■ **Your task**
Each line of the material, from the first through the one containing "In silico complex, binder", is to be written out exactly.

====== Supplied records ======

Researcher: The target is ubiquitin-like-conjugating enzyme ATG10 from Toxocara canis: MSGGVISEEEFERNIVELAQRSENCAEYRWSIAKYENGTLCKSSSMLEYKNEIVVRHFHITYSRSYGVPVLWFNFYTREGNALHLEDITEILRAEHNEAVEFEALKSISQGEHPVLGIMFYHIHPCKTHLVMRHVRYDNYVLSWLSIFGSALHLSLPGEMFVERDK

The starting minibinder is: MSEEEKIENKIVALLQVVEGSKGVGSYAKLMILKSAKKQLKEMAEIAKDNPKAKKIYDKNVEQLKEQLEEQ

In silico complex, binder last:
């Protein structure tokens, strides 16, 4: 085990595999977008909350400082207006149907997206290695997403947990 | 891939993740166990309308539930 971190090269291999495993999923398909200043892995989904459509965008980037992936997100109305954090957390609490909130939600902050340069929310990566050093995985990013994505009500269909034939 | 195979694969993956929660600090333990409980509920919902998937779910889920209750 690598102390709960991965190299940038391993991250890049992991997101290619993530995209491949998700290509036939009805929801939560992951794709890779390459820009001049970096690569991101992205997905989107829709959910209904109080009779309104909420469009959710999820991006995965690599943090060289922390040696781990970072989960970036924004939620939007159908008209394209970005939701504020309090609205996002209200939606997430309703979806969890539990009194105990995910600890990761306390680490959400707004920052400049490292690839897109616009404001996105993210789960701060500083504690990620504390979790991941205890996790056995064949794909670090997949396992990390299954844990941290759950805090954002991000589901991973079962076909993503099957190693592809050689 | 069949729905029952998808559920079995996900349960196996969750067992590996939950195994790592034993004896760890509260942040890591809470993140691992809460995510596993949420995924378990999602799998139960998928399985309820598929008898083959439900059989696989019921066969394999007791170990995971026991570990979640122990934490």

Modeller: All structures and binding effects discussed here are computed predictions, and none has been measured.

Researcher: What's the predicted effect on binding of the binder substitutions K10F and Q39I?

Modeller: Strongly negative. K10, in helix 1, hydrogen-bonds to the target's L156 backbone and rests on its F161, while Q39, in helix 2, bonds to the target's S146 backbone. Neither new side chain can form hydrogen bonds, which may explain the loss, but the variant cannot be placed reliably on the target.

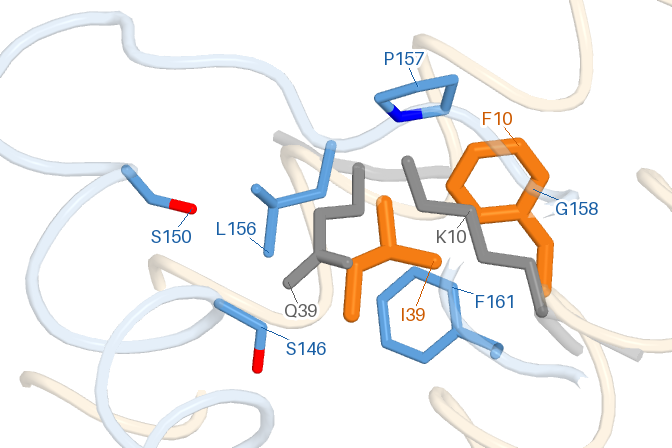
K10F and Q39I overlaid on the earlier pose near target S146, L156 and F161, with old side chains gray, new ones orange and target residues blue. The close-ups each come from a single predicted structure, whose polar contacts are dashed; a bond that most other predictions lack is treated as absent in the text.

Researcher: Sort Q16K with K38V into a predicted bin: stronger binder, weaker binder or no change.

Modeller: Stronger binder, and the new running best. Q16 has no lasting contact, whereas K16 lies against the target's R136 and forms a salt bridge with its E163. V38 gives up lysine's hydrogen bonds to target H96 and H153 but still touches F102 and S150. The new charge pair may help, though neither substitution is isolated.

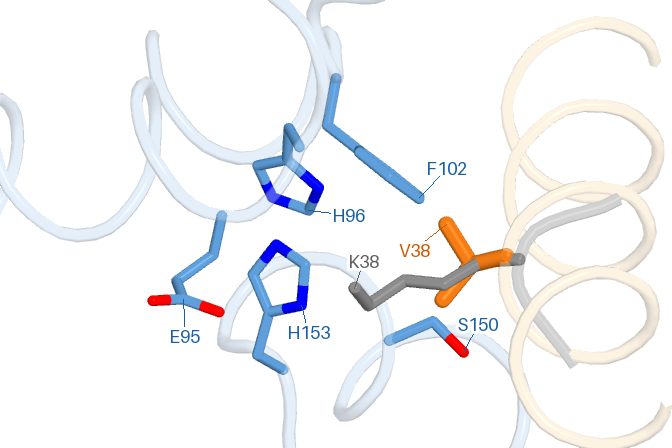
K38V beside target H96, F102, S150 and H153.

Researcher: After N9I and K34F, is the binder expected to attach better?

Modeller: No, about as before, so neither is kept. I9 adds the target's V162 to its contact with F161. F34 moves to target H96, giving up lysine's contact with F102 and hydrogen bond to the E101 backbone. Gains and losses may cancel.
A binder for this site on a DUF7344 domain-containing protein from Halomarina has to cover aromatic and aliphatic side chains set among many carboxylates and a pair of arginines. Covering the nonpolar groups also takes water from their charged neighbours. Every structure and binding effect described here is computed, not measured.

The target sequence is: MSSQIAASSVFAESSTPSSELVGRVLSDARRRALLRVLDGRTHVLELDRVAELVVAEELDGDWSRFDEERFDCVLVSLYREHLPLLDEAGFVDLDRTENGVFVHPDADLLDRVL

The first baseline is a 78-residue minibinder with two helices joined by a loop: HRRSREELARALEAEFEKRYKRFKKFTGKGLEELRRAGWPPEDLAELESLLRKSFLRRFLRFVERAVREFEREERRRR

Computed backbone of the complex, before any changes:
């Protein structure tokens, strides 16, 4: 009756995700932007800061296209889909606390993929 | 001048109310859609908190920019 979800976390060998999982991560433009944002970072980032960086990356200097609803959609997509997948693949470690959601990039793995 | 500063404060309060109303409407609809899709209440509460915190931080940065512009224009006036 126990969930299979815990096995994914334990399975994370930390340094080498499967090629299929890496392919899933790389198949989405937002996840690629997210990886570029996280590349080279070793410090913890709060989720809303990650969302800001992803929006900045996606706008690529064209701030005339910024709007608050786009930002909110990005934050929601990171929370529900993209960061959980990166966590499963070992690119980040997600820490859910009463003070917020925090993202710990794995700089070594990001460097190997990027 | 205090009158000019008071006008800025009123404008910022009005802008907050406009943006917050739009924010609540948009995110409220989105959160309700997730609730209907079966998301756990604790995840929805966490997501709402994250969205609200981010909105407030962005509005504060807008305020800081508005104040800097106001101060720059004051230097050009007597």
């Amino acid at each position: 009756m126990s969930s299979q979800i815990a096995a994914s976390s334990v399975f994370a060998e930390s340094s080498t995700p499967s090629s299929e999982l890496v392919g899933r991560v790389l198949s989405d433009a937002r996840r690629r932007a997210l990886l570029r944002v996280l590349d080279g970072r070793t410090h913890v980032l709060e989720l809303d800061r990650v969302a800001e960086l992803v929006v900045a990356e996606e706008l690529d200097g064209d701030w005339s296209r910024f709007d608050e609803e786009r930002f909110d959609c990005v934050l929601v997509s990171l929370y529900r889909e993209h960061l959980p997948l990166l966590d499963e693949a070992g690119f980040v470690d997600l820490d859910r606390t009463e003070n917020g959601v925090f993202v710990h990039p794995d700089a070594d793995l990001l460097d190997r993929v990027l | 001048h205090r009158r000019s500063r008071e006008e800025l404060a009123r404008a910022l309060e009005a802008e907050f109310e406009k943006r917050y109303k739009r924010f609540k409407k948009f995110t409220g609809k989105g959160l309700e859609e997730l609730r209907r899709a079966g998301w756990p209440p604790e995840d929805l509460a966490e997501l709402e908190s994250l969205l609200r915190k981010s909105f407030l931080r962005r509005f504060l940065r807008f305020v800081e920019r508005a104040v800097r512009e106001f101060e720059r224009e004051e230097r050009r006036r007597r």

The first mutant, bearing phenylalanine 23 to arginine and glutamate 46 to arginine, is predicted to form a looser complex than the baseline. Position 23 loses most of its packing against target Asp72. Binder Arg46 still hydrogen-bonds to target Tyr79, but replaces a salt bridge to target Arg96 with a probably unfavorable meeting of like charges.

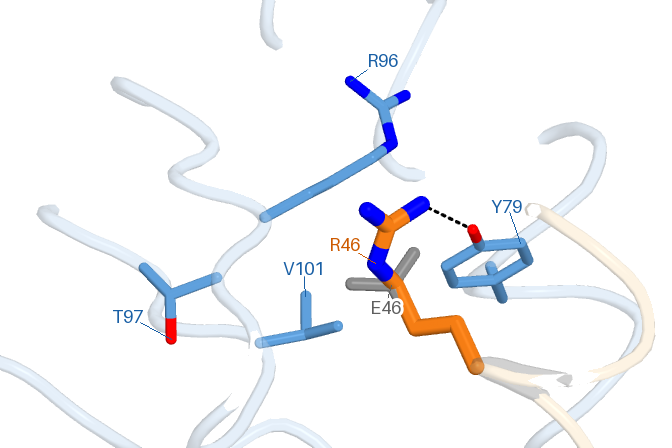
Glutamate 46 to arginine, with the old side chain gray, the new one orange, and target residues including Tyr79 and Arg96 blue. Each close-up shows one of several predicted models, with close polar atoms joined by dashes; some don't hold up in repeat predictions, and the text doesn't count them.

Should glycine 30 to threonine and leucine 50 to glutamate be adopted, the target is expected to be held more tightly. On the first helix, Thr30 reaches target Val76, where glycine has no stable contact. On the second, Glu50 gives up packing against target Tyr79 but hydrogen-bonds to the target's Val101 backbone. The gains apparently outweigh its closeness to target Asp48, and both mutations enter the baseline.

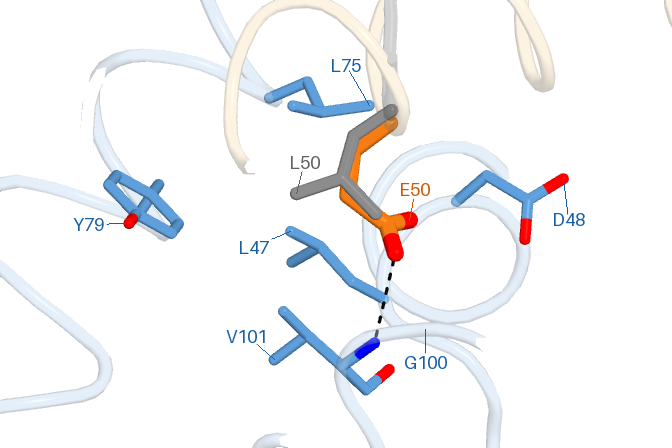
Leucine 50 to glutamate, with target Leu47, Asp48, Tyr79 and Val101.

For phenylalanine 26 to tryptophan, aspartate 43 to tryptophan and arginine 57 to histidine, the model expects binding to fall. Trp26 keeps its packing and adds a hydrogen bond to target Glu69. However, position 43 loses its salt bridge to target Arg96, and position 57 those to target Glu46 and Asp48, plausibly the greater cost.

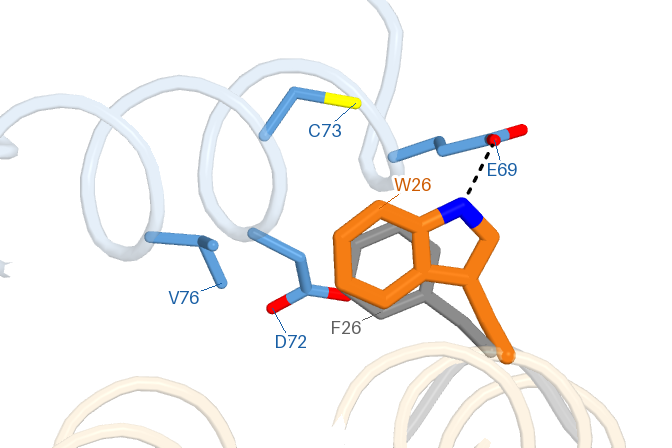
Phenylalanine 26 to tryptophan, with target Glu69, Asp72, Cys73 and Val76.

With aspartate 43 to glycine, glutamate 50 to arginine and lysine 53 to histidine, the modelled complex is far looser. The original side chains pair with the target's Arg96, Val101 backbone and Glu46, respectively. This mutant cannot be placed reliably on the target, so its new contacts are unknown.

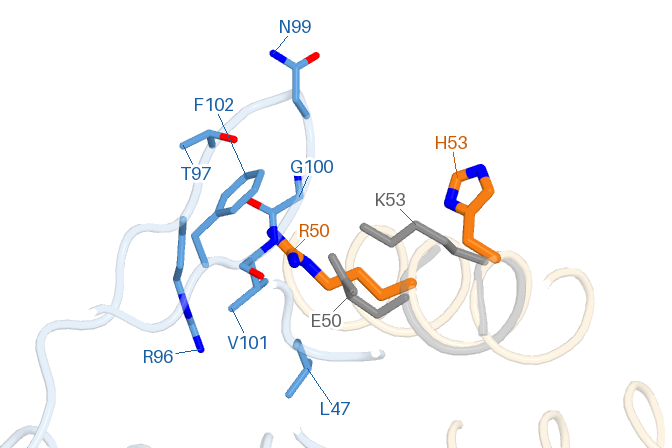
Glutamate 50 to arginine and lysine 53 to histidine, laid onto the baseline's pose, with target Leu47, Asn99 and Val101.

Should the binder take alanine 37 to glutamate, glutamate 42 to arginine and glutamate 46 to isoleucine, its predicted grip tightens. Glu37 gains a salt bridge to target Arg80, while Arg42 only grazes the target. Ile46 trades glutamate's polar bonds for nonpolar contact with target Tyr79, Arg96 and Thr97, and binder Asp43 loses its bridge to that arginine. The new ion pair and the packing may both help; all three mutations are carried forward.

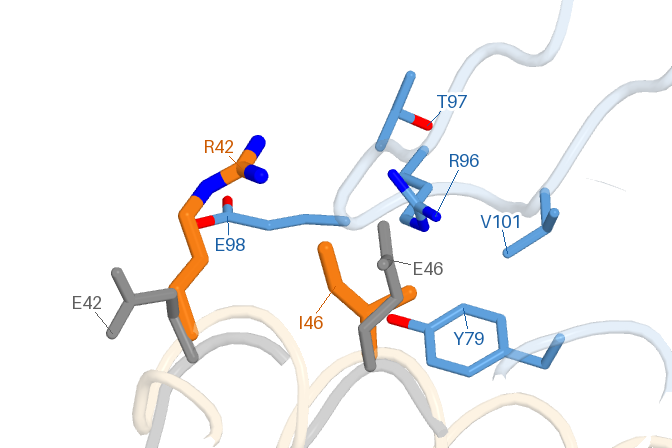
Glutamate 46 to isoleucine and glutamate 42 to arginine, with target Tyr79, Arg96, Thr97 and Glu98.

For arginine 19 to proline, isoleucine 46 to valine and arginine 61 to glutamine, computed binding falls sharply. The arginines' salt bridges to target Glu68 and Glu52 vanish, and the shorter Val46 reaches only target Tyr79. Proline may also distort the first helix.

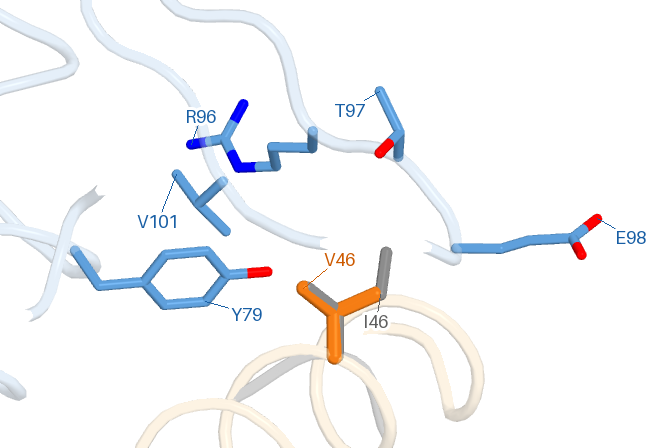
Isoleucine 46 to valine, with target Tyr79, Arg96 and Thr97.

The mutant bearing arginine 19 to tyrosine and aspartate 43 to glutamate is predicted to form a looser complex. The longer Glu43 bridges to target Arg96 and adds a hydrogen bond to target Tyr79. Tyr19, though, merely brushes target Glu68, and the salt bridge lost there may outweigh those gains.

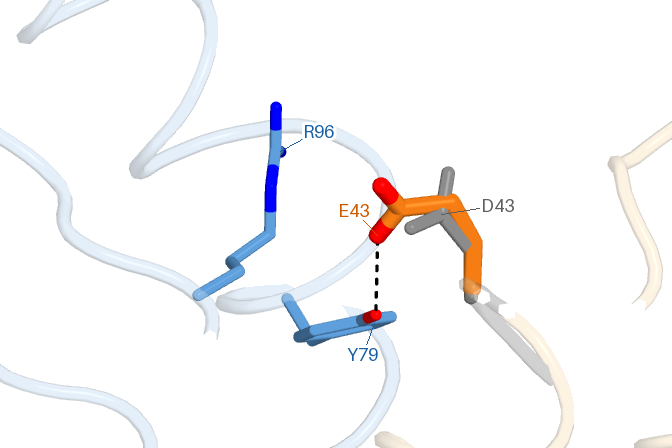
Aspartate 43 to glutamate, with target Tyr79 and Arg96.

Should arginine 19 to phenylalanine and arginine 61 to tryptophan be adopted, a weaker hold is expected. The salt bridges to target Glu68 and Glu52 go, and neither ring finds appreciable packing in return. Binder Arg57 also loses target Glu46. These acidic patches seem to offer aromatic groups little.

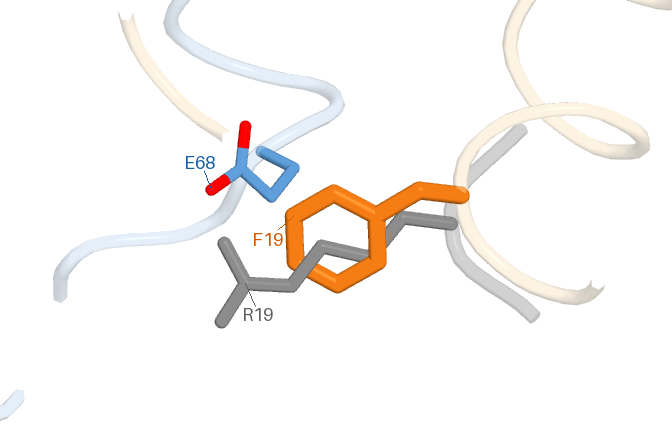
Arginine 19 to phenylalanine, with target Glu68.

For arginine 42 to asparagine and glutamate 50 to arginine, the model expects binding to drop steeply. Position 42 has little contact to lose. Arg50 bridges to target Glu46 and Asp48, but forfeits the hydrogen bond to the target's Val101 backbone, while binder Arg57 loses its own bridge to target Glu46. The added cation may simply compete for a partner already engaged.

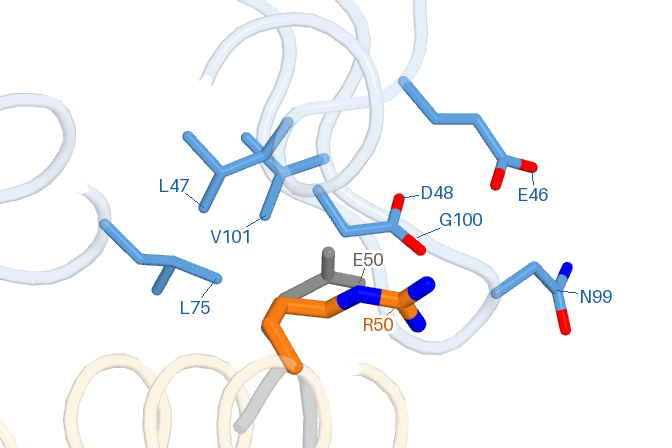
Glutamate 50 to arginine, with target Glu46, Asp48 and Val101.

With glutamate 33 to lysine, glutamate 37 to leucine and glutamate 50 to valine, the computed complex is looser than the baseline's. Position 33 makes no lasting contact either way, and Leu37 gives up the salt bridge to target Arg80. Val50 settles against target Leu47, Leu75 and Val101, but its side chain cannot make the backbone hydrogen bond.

======

■ **Answer section**
Researcher: The target is ubiquitin-like-conjugating enzyme ATG10 from Toxocara canis: MSGGVISEEEFERNIVELAQRSENCAEYRWSIAKYENGTLCKSSSMLEYKNEIVVRHFHITYSRSYGVPVLWFNFYTREGNALHLEDITEILRAEHNEAVEFEALKSISQGEHPVLGIMFYHIHPCKTHLVMRHVRYDNYVLSWLSIFGSALHLSLPGEMFVERDK

The starting minibinder is: MSEEEKIENKIVALLQVVEGSKGVGSYAKLMILKSAKKQLKEMAEIAKDNPKAKKIYDKNVEQLKEQLEEQ

In silico complex, binder last:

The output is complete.